Orang tua/pengasuh ataupun orang-orang yang terkait dalam hal ini dalam suatu keluarga adalah sumber keamanan bagi perkembangan anak, tempat ia belajar dan menyatakan diri sebagai makhluk sosial. Segala sesuatu yang dibuat anak mempengaruhi keluarganya, begitu pula sebaliknya. Keluarga memberikan dasar pembentukan tingkah laku, watak, moral dan pendidikan kepada anak. Pengalaman interaksi di dalam keluarga akan menentukan pula pola tingkah laku anak terhadap orang lain dalam masyarakat. Di samping keluarga sebagai tempat awal bagi proses sosialisasi anak, keluarga juga merupakan tempat sang anak mengharapkan dan mendapatkan pemenuhan kebutuhan. Kebutuhan akan kepuasan emosional telah dimiliki bayi yang baru lahir.
Bowlby (dalam Haditono dkk,1994) menyatakan bahwa hubungan antara orangtua/pengasuh (attachment) akan bertahan cukup lama dalam rentang kehidupan manusia yang diawali dengan kelekatan anak pada ibu atau figur lain pengganti ibu. Beberapa penelitian menunjukkan bahwa kehangatan dan afeksi yang diberikan ibu pada anak akan berpengaruh pada perkembangan anak selanjutnya (Ampuni, 2002). Dengan kelekatan ini, anak merasa nyaman dan aman dengan objek lekatnya (ibu/pengasuh). Keadaan ini akan menjamin seorang anak untuk megeksplorasi lingkungannya dengan baik. Seorang anak yang tidak mendapat objek kelekatan yang memadai, misalnya anak yang mengalami kekerasan akan terlihat apatis dengan lingkungannya, selalu merasa curiga, dan celakanya anak dapat mengalami gejala miskin emosi (poor emotion).
Jadi, syarat utama lingkungan yang sehat secara psikologi adalah lingkungan yang bisa memberikan rasa aman bagi anak. Faktor ini bisa faktor aman secara internal (orang tua/pengsuh) maupun eksternal (lingkungan sosial). Keamanan secara internal adalah keamanan dalam membangun relasi yang sehat dengan orang-orang disekitarnya. Keamanan eksternal lebih pada keamanan dari lingkungan yang lebih besar. Tanpa ada jaminan keamanan bagi anak, ia akan selalu merasa cemas dan menjadi pendiam.
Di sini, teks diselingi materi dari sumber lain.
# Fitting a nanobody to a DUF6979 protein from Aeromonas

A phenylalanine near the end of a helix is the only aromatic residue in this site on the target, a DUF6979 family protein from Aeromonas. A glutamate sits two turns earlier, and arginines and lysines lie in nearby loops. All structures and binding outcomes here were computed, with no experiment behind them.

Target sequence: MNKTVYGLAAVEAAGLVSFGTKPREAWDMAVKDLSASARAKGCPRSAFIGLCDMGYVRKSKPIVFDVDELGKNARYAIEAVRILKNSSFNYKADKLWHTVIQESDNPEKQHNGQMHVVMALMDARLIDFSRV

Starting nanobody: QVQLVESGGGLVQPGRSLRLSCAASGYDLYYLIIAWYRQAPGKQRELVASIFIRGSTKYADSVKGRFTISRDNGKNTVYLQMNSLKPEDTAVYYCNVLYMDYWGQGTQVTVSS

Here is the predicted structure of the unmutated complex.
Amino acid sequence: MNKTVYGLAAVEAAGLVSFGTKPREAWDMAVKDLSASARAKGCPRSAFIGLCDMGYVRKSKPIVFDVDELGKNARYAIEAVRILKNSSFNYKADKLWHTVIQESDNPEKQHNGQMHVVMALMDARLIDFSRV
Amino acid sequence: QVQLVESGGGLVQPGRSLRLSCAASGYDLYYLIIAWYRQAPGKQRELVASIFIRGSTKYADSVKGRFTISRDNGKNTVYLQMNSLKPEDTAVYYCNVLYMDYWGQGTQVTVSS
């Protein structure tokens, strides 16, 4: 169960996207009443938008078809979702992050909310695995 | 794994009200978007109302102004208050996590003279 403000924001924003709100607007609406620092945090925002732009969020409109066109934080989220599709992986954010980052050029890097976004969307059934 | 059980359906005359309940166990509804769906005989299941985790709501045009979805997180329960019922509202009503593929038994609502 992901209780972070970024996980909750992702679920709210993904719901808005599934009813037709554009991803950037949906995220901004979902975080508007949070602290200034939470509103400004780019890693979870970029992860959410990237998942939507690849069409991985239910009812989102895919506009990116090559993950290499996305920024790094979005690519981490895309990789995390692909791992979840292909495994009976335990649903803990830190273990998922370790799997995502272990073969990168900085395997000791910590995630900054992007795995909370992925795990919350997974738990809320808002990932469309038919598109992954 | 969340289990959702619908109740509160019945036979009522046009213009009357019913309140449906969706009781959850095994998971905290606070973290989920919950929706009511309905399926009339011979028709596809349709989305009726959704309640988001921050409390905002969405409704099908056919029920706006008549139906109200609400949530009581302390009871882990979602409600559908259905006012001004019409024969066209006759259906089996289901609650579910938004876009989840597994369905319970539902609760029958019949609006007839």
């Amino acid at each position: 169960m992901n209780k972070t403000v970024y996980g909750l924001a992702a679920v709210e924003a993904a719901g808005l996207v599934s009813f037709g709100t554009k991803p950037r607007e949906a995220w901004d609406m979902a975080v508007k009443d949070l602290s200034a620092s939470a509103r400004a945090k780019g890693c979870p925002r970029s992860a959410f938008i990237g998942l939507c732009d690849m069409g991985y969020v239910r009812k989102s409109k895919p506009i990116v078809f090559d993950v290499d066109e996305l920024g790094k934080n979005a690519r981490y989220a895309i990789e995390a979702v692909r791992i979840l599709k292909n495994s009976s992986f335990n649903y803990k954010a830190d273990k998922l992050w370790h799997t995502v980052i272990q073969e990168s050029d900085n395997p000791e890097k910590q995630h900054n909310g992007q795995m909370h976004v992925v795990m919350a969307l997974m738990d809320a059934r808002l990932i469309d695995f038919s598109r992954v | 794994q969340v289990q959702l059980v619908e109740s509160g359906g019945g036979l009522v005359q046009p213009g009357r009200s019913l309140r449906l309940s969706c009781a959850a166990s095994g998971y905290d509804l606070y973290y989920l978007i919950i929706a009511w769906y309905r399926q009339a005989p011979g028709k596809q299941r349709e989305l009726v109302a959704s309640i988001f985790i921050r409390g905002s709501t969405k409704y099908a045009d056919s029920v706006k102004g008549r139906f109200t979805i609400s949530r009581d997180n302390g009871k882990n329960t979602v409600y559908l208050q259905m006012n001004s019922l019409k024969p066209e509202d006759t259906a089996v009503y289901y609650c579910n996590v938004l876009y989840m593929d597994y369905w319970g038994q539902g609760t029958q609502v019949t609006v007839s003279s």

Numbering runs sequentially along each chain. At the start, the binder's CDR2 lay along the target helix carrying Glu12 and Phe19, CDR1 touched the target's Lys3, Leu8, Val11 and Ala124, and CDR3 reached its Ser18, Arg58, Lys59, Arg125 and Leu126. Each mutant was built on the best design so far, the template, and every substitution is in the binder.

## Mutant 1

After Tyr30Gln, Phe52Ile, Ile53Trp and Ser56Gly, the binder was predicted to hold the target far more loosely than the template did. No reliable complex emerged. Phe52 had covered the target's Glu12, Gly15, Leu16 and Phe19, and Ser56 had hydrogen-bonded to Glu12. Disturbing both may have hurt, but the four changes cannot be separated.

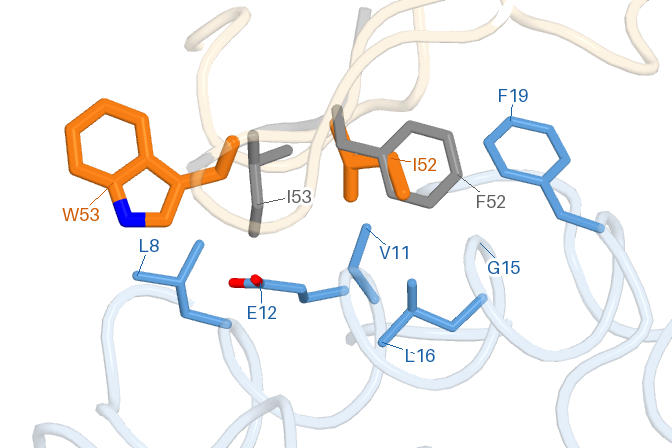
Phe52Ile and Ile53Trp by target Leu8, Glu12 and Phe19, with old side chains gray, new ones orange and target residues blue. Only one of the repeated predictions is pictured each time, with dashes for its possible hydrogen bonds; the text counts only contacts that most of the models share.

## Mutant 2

Kaitan antara berbagai faktor keluarga dengan prilaku yang anti sosial menurut penelitian Sula Wolff (1985), ia mendapatkan factor-faktor berikut secara statistik berkaitan dengan gangguan perilaku (dalam Dr. John. Pearce, hal 120):
1. Tiadanya seorang ayah
2. Kehilangan orang tua lebih karena perceraian bukan karena kematian 3. Ibu yang depresif
4. Orang tua yang mudah marah 5. Ketidakcocokan dalam perkawinan
6. Keadaan sosial ekonomi yang kurang menguntungkan 7. Banyak anak
Dari hasil penelitian ini dapat diketahui bahwa, keadaan keluarga sangat menentukan perilaku anak. Dari keluargalah akan melahirkan generasi-generasi, yang potensinya tergantung dari stimulus-stimulus yang diterima dari lingkungannya. Perlakuan yang salah terhadap anak, akan mendapat respon yang sama dari anak. Kebanyan orang tua pelaku kekerasan terhadap anak adalah karena dimasa kecilnya diperlakukan sama oleh orang tuanya. Perlakuan ini akan masuk di alam bawah sadar, sehingga menjadi pola pengasuhan kelak. Jika hal ini tidak diberikan pemahanan yang benar tentang pengasuhan anak yang sehat, kemungkinan hal ini akan berlanjut seterusnya. Pengasuhan anak membutuhkan suatu keterampilan khusus, berhubungan dengan mereka membutuhkan kondisi emosi yang stabil.